● **Instructions for the task**
Would you please reproduce all the entries exactly, leaving the pictures out?

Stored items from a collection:
....
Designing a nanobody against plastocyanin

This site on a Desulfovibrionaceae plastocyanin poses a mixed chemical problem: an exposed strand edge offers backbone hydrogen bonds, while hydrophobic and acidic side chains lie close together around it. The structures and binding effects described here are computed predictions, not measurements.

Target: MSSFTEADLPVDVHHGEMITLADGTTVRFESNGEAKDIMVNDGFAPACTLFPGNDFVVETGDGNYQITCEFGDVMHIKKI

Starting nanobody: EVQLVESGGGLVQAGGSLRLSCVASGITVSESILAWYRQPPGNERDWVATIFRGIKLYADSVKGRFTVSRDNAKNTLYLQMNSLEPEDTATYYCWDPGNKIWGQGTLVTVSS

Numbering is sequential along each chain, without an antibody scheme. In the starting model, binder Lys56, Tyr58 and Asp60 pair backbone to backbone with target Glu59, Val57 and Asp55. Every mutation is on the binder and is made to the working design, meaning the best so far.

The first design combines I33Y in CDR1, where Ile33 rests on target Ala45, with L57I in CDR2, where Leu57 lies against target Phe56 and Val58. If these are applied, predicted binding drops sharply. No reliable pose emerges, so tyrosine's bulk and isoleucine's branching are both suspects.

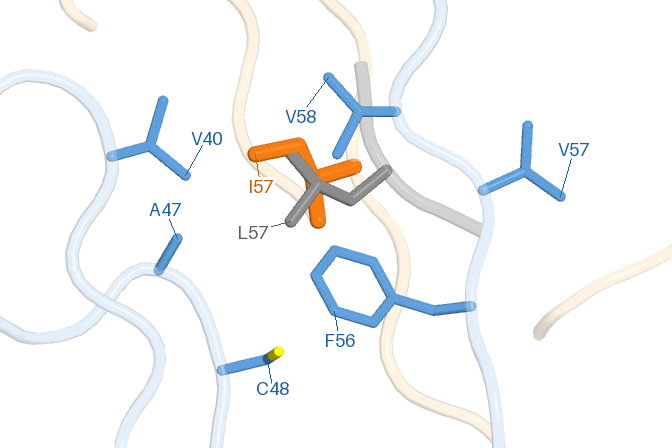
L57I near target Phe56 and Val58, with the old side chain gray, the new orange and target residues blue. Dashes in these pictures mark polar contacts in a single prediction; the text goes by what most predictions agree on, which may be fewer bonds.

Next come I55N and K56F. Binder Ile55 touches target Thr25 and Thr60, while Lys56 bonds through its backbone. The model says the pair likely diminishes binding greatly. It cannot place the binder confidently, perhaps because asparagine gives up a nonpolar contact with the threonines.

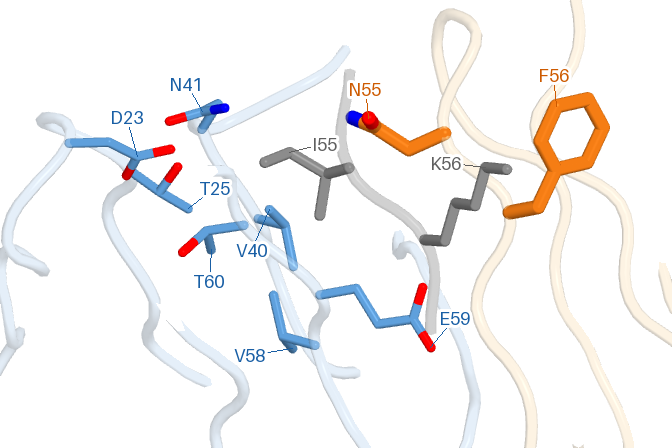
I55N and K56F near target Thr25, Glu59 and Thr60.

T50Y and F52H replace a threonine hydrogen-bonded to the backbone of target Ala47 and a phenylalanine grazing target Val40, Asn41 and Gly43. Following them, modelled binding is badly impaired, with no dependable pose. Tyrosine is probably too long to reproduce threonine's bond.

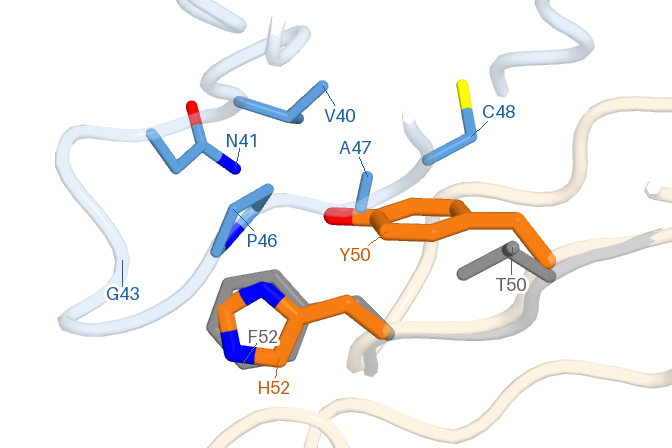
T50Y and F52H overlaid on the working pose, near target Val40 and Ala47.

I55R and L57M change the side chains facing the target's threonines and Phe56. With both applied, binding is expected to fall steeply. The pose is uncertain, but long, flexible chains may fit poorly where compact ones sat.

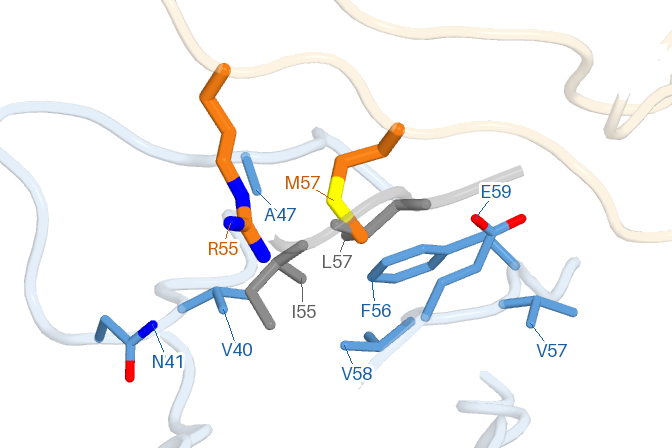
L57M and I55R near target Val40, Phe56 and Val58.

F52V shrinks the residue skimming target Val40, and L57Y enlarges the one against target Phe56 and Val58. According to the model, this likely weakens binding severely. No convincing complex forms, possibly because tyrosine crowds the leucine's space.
....
● **Answer to the problem**
Designing a nanobody against plastocyanin

This site on a Desulfovibrionaceae plastocyanin poses a mixed chemical problem: an exposed strand edge offers backbone hydrogen bonds, while hydrophobic and acidic side chains lie close together around it. The structures and binding effects described here are computed predictions, not measurements.

Target: MSSFTEADLPVDVHHGEMITLADGTTVRFESNGEAKDIMVNDGFAPACTLFPGNDFVVETGDGNYQITCEFGDVMHIKKI

Starting nanobody: EVQLVESGGGLVQAGGSLRLSCVASGITVSESILAWYRQPPGNERDWVATIFRGIKLYADSVKGRFTVSRDNAKNTLYLQMNSLEPEDTATYYCWDPGNKIWGQGTLVTVSS

Numbering is sequential along each chain, without an antibody scheme. In the starting model, binder Lys56, Tyr58 and Asp60 pair backbone to backbone with target Glu59, Val57 and Asp55. Every mutation is on the binder and is made to the working design, meaning the best so far.

The first design combines I33Y in CDR1, where Ile33 rests on target Ala45, with L57I in CDR2, where Leu57 lies against target Phe56 and Val58. If these are applied, predicted binding drops sharply. No reliable pose emerges, so tyrosine's bulk and isoleucine's branching are both suspects.

L57I near target Phe56 and Val58, with the old side chain gray, the new orange and target residues blue. Dashes in these pictures mark polar contacts in a single prediction; the text goes by what most predictions agree on, which may be fewer bonds.

Next come I55N and K56F. Binder Ile55 touches target Thr25 and Thr60, while Lys56 bonds through its backbone. The model says the pair likely diminishes binding greatly. It cannot place the binder confidently, perhaps because asparagine gives up a nonpolar contact with the threonines.

I55N and K56F near target Thr25, Glu59 and Thr60.

T50Y and F52H replace a threonine hydrogen-bonded to the backbone of target Ala47 and a phenylalanine grazing target Val40, Asn41 and Gly43. Following them, modelled binding is badly impaired, with no dependable pose. Tyrosine is probably too long to reproduce threonine's bond.

T50Y and F52H overlaid on the working pose, near target Val40 and Ala47.

I55R and L57M change the side chains facing the target's threonines and Phe56. With both applied, binding is expected to fall steeply. The pose is uncertain, but long, flexible chains may fit poorly where compact ones sat.

L57M and I55R near target Val40, Phe56 and Val58.

F52V shrinks the residue skimming target Val40, and L57Y enlarges the one against target Phe56 and Val58. According to the model, this likely weakens binding severely. No convincing complex forms, possibly because tyrosine crowds the leucine's space.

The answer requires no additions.